Collection entries:
=== Section Start ===
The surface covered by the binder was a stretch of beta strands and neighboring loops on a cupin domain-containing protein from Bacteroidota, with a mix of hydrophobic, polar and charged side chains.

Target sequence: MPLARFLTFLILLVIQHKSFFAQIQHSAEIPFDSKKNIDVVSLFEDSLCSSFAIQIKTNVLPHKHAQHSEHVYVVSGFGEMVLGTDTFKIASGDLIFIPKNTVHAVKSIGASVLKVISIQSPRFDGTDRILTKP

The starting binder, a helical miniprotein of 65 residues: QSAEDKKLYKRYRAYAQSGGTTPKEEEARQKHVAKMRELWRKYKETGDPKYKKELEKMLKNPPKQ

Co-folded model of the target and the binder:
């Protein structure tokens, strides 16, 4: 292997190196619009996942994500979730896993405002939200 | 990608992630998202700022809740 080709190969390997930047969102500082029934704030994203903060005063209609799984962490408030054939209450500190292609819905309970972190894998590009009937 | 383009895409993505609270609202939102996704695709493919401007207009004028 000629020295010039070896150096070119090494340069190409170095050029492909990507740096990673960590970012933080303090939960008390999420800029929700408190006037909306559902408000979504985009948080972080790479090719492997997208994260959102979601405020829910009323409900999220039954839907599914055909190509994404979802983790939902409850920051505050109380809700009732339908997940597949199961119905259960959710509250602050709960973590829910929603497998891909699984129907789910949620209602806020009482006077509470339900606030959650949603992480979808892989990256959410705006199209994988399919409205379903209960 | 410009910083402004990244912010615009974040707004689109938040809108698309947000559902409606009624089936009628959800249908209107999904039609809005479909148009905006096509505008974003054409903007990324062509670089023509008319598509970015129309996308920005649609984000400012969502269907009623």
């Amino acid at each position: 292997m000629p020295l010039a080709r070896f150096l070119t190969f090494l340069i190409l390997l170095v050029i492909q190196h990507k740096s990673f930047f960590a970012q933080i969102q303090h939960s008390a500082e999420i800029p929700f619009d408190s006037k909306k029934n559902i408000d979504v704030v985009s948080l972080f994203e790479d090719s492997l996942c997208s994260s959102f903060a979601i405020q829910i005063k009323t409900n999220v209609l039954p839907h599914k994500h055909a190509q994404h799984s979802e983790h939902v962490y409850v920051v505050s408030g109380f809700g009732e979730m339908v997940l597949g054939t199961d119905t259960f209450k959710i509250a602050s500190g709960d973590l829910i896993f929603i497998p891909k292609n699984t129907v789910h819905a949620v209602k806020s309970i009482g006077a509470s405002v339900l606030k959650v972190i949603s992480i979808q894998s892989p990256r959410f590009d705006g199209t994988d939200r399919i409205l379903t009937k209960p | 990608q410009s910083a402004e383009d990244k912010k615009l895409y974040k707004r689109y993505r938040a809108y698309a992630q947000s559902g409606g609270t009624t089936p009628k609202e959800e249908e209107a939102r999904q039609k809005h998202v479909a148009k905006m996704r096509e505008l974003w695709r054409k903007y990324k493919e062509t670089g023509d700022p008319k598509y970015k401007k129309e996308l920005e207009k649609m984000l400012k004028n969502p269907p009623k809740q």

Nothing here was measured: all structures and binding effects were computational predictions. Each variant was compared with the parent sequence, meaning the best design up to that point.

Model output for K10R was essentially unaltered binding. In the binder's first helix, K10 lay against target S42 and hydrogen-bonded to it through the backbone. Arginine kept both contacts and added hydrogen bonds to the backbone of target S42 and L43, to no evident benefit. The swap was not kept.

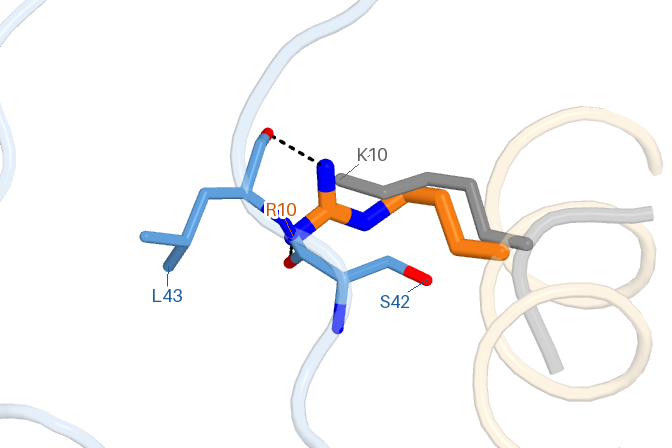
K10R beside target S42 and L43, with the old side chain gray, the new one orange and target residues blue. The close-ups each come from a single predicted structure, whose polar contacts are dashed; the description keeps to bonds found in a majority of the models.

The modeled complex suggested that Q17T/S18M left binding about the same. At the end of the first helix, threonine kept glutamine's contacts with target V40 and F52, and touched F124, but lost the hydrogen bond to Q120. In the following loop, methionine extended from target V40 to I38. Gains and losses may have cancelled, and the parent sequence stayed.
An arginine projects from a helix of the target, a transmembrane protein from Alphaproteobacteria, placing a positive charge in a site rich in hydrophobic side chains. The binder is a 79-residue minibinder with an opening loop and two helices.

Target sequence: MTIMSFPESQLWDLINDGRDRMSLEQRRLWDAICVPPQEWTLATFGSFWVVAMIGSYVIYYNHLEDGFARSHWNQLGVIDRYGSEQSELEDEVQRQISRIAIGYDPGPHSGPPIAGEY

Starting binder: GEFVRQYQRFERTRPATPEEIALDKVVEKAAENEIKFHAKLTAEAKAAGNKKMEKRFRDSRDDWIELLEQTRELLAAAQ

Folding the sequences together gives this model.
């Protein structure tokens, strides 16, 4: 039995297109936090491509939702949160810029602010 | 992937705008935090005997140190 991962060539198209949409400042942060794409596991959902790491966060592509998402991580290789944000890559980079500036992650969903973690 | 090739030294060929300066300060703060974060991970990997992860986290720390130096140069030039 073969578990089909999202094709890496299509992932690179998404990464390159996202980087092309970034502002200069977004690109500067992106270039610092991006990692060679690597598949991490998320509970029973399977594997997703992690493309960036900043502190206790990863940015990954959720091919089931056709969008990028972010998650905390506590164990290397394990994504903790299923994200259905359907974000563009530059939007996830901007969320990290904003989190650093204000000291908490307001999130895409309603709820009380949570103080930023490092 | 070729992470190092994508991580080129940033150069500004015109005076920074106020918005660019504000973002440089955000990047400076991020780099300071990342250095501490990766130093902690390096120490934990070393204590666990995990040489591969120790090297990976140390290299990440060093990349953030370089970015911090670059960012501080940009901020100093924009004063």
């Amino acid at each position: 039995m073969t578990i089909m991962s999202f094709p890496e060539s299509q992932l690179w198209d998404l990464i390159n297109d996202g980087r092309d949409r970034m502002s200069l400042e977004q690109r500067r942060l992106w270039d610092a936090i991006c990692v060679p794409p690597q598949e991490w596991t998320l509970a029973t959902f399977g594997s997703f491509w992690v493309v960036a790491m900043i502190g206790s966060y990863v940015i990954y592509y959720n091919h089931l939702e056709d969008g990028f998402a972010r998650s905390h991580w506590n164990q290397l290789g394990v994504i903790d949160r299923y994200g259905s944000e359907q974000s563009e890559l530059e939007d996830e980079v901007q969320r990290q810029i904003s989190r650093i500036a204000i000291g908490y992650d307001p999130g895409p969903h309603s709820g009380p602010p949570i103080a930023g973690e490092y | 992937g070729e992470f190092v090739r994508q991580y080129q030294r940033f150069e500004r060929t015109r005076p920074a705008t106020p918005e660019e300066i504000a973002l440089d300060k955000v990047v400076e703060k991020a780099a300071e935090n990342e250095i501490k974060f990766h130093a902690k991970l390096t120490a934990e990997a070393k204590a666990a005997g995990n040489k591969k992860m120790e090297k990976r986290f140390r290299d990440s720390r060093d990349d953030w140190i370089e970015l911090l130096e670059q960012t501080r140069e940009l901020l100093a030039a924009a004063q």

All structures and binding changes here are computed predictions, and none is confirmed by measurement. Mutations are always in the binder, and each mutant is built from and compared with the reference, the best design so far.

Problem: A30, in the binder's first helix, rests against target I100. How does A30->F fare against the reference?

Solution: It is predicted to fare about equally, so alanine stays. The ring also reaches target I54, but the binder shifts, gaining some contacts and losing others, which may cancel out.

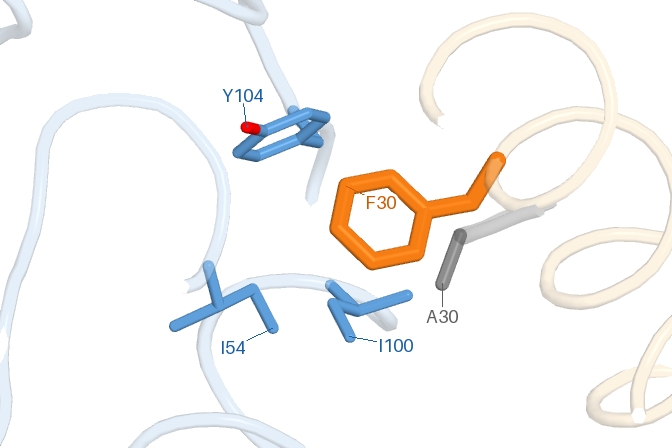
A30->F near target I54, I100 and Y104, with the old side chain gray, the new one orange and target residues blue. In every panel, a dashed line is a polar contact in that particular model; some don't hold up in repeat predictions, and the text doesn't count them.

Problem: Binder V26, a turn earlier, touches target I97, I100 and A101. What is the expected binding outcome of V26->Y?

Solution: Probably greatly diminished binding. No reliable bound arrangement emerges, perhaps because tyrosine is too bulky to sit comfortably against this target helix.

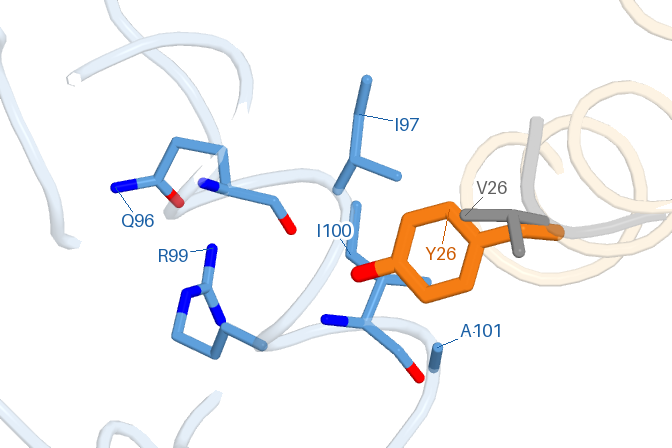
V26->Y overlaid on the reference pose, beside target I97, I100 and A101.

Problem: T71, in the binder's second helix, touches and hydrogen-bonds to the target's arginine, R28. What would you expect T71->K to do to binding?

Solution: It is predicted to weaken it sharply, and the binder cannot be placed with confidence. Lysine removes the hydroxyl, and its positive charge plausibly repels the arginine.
=== Section End ===
Task instructions: From the records above, extract the lines from the one holding "Problem: A30, in" through the one holding "Problem: Binder V26, a", word for word; omit the pictures.

Reply:
Problem: A30, in the binder's first helix, rests against target I100. How does A30->F fare against the reference?

Solution: It is predicted to fare about equally, so alanine stays. The ring also reaches target I54, but the binder shifts, gaining some contacts and losing others, which may cancel out.

A30->F near target I54, I100 and Y104, with the old side chain gray, the new one orange and target residues blue. In every panel, a dashed line is a polar contact in that particular model; some don't hold up in repeat predictions, and the text doesn't count them.

Problem: Binder V26, a turn earlier, touches target I97, I100 and A101. What is the expected binding outcome of V26->Y?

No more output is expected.